-- Records follows --
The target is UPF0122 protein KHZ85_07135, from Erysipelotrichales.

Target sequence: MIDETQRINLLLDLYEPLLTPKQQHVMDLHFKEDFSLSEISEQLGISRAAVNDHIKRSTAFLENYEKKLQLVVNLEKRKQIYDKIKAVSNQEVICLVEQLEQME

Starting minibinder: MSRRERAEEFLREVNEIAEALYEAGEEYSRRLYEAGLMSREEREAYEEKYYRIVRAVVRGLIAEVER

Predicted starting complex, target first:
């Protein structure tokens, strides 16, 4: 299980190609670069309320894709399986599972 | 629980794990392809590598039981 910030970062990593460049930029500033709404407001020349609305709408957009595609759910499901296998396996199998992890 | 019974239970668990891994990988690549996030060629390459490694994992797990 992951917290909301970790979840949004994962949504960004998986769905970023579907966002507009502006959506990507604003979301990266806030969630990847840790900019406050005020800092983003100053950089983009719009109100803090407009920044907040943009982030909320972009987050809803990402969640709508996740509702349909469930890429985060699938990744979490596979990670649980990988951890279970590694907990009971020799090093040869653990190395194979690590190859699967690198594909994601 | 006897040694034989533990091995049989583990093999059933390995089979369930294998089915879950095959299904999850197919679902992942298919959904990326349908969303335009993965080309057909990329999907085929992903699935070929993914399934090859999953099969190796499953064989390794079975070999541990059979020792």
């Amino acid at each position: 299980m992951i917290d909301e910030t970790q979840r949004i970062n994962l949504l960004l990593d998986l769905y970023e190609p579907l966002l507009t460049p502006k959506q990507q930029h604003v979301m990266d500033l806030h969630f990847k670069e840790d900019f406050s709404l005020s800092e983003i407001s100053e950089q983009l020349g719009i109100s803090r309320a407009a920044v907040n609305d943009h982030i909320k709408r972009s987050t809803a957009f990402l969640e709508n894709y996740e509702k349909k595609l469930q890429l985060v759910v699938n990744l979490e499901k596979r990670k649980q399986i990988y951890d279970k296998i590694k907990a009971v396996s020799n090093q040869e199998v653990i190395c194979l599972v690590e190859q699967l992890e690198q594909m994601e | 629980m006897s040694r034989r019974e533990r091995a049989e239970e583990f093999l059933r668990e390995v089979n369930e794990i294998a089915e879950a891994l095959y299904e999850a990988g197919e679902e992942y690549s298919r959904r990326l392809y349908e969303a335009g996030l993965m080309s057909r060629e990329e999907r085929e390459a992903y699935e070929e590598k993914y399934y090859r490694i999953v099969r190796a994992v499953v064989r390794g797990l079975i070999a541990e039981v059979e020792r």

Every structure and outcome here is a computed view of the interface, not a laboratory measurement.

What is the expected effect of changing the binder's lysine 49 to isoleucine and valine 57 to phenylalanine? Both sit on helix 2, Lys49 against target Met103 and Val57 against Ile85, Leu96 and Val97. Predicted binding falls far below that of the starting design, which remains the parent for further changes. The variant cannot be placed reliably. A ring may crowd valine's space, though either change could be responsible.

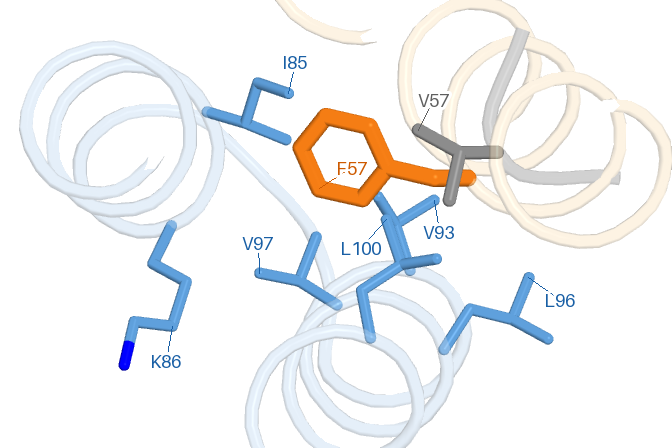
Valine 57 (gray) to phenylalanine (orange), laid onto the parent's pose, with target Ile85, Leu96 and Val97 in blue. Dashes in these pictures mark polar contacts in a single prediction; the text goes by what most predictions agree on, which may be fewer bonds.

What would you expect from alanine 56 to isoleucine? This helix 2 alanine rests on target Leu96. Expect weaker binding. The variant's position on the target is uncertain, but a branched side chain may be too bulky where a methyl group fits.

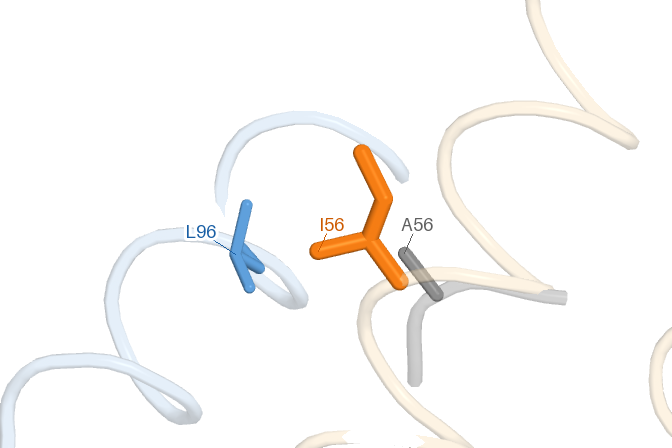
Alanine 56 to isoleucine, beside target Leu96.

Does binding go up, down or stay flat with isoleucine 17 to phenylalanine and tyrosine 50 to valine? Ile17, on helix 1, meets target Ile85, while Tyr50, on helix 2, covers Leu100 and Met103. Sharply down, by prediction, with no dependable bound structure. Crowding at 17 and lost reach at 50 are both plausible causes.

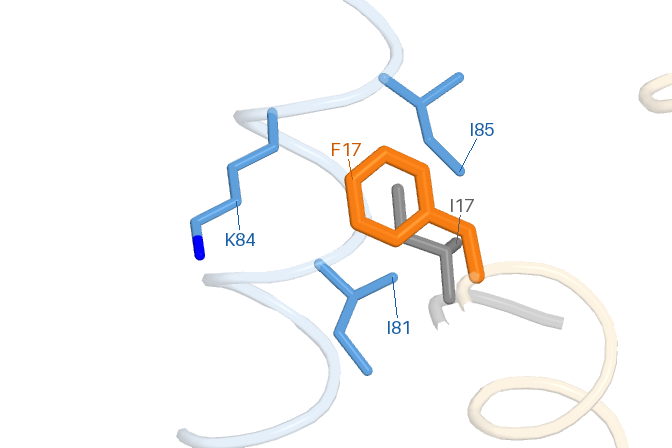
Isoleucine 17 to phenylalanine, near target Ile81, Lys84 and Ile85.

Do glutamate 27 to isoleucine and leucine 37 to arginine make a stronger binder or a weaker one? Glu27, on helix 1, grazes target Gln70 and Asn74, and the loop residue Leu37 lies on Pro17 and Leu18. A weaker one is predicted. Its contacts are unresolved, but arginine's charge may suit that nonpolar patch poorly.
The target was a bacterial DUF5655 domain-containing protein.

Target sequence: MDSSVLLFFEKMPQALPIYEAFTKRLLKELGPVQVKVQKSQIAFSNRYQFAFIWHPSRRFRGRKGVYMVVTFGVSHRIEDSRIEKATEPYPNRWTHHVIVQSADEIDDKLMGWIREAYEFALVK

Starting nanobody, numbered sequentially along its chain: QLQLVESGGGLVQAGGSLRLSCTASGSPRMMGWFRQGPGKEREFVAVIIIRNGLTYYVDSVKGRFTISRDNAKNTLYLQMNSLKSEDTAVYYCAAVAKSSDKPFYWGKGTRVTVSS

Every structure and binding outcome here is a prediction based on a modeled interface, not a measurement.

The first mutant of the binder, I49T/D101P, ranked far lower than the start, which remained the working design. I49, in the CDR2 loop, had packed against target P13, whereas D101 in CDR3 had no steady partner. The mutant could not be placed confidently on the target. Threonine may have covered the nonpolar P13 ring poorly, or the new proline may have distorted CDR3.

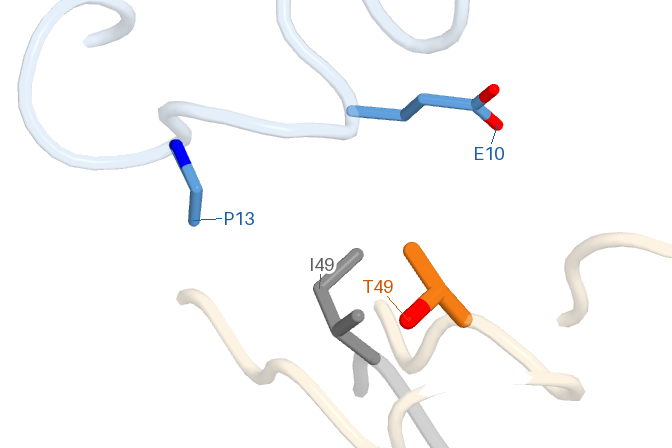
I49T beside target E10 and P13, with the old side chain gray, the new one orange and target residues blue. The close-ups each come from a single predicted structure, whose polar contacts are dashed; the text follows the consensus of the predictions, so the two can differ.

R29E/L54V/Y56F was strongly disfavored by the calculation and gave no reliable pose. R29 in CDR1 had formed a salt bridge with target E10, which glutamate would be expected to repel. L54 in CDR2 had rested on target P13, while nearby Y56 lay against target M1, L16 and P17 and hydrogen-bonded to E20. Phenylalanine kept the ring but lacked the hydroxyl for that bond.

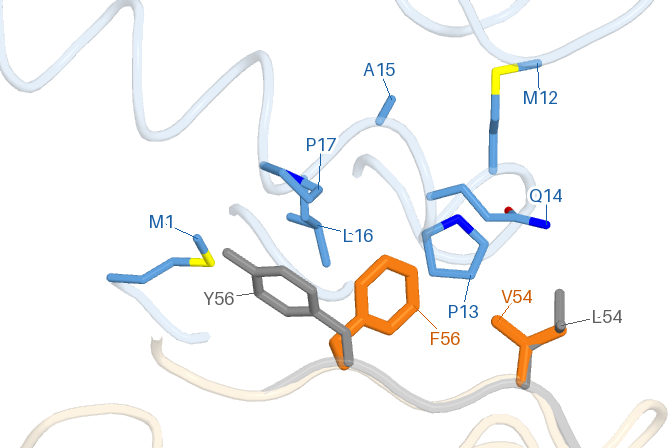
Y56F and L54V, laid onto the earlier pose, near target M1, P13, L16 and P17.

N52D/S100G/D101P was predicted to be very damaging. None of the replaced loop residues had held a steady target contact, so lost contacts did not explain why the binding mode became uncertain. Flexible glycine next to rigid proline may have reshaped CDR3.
-- Records concluded --
# [Problem to work on]
From the start of the data to the line that holds "Predicted starting complex, target", retype each line exactly, with both ends included.

# [Reply]
The target is UPF0122 protein KHZ85_07135, from Erysipelotrichales.

Target sequence: MIDETQRINLLLDLYEPLLTPKQQHVMDLHFKEDFSLSEISEQLGISRAAVNDHIKRSTAFLENYEKKLQLVVNLEKRKQIYDKIKAVSNQEVICLVEQLEQME

Starting minibinder: MSRRERAEEFLREVNEIAEALYEAGEEYSRRLYEAGLMSREEREAYEEKYYRIVRAVVRGLIAEVER

Predicted starting complex, target first:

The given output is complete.